__Information__:
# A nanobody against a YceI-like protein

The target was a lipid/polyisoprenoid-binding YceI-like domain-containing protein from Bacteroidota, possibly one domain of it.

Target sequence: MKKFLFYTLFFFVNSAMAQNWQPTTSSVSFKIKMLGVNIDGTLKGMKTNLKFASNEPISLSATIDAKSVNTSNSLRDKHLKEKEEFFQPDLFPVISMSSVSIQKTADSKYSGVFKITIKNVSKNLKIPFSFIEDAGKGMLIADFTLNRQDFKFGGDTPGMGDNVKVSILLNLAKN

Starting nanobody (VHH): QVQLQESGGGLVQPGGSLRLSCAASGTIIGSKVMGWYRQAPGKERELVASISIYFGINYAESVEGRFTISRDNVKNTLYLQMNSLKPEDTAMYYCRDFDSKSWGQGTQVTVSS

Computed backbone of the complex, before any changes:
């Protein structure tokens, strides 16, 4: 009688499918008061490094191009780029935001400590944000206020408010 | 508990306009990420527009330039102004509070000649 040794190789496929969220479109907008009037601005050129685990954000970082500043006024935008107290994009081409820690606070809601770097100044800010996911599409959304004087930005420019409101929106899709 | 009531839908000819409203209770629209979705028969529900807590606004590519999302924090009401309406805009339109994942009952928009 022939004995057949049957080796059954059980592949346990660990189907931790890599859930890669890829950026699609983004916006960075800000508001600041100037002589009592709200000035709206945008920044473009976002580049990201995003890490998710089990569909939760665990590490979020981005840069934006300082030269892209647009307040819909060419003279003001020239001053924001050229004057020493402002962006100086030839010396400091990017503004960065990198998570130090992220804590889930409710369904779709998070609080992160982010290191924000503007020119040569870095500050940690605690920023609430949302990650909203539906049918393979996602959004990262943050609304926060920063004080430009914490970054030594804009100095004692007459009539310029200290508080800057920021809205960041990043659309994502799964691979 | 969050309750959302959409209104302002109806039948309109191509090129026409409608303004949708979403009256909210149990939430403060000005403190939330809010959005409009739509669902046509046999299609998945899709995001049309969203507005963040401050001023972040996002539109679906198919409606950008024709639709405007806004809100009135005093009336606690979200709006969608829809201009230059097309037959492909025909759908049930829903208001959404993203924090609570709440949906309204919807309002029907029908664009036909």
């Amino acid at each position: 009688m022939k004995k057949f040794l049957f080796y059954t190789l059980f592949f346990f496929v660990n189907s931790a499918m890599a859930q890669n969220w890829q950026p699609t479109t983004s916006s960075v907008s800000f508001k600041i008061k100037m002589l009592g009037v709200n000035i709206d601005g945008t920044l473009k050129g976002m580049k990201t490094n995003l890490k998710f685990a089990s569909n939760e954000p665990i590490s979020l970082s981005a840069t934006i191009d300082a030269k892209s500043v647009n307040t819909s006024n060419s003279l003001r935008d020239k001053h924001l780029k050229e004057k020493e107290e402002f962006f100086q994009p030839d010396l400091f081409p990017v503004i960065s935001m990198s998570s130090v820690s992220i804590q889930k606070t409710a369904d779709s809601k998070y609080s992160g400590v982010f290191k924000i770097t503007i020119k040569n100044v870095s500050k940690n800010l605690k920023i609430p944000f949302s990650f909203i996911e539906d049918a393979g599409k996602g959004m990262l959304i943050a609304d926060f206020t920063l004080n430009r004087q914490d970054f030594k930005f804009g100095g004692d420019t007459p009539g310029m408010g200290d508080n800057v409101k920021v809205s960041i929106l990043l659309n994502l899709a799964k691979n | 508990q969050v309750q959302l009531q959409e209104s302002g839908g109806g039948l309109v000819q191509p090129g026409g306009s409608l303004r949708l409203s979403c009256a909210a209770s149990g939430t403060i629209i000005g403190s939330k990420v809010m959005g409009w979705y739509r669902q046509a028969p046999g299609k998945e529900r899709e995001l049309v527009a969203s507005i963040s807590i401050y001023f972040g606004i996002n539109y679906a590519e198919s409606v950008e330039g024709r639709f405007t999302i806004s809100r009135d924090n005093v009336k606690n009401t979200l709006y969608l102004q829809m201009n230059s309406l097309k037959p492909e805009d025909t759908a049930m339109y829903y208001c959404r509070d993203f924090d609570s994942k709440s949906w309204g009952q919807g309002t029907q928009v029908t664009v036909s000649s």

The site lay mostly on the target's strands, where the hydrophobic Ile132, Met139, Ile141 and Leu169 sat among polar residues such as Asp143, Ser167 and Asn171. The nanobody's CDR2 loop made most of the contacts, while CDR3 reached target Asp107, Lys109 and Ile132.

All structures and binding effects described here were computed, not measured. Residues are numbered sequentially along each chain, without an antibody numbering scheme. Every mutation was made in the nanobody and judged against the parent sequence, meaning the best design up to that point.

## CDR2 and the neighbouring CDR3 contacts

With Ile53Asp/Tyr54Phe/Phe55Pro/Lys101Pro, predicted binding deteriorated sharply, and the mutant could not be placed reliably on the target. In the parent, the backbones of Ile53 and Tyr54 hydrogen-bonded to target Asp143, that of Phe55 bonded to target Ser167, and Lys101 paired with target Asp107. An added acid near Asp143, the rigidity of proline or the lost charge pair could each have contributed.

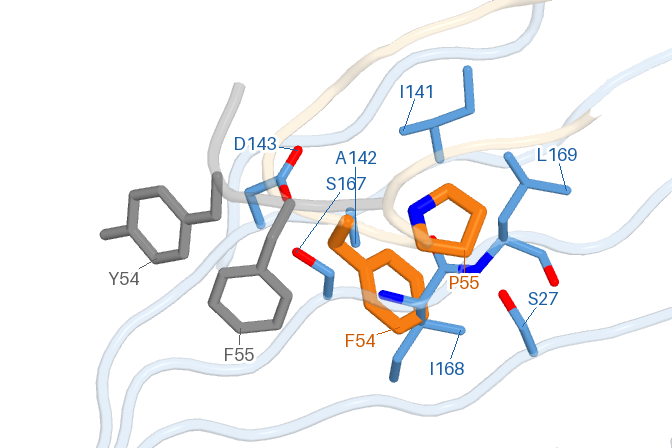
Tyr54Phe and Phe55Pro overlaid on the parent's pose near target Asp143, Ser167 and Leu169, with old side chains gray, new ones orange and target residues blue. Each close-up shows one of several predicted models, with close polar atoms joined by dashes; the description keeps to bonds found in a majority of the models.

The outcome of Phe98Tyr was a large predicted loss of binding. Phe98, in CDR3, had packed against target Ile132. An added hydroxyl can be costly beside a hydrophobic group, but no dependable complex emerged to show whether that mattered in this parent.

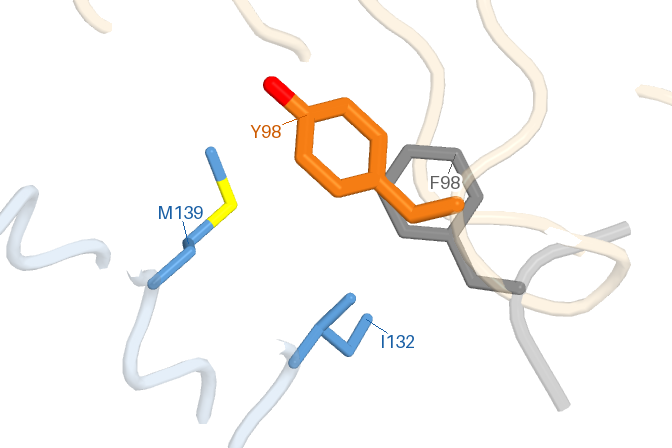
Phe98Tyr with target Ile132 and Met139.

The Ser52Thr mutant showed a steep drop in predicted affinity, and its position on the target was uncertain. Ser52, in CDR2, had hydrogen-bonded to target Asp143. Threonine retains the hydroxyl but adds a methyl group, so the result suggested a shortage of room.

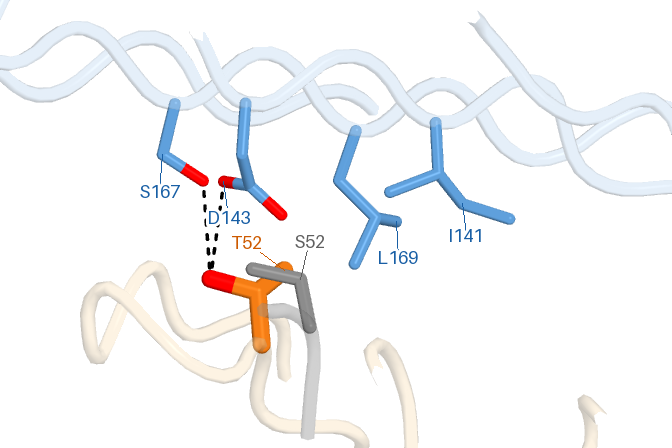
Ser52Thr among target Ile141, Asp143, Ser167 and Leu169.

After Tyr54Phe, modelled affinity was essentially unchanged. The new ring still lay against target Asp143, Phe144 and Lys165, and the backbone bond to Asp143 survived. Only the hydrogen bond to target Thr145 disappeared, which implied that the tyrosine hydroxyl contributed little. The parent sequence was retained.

--

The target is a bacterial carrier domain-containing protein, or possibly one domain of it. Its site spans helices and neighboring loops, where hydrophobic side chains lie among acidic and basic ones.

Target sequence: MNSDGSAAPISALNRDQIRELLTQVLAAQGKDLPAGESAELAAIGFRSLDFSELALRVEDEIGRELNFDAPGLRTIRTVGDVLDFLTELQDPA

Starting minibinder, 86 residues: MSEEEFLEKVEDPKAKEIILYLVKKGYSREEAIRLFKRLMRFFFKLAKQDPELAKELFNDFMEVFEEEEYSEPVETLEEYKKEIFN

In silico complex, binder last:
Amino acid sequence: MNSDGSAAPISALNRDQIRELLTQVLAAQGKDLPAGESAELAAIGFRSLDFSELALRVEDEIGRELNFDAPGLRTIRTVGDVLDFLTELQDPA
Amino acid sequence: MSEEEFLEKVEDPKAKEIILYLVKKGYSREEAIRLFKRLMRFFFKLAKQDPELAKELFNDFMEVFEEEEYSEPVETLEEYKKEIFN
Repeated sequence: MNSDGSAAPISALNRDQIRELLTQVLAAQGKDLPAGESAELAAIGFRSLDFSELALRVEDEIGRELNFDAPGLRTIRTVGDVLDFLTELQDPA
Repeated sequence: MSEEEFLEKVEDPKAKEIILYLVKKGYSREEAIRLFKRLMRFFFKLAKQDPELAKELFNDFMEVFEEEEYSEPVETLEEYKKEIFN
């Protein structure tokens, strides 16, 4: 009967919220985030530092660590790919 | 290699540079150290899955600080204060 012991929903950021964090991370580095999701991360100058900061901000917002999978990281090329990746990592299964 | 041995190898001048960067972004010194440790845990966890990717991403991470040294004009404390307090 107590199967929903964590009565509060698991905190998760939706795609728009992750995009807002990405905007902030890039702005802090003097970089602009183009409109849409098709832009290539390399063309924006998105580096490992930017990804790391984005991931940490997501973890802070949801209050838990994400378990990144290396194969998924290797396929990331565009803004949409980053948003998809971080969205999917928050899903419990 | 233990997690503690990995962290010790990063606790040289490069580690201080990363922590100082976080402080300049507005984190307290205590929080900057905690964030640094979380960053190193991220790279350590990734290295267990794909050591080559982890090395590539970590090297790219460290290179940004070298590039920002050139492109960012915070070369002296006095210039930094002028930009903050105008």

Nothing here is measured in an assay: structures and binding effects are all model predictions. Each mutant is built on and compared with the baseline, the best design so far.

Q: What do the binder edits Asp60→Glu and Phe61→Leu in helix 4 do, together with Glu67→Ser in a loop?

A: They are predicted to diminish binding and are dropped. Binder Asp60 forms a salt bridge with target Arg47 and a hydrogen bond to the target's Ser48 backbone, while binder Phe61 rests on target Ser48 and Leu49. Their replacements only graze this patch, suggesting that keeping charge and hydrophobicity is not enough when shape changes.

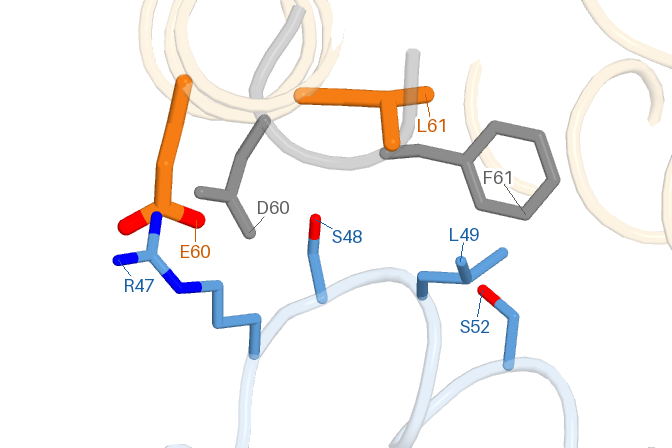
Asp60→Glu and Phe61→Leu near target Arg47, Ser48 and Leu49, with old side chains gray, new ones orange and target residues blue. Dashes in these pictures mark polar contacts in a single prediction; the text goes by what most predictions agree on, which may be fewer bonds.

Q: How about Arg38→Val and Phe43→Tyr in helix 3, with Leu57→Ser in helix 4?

__Your assignment__:
Could you restate, word for word, the lines above from the one with "Nothing here is" to the one with "A: They are", both included?

__Response area__:
Nothing here is measured in an assay: structures and binding effects are all model predictions. Each mutant is built on and compared with the baseline, the best design so far.

Q: What do the binder edits Asp60→Glu and Phe61→Leu in helix 4 do, together with Glu67→Ser in a loop?

A: They are predicted to diminish binding and are dropped. Binder Asp60 forms a salt bridge with target Arg47 and a hydrogen bond to the target's Ser48 backbone, while binder Phe61 rests on target Ser48 and Leu49. Their replacements only graze this patch, suggesting that keeping charge and hydrophobicity is not enough when shape changes.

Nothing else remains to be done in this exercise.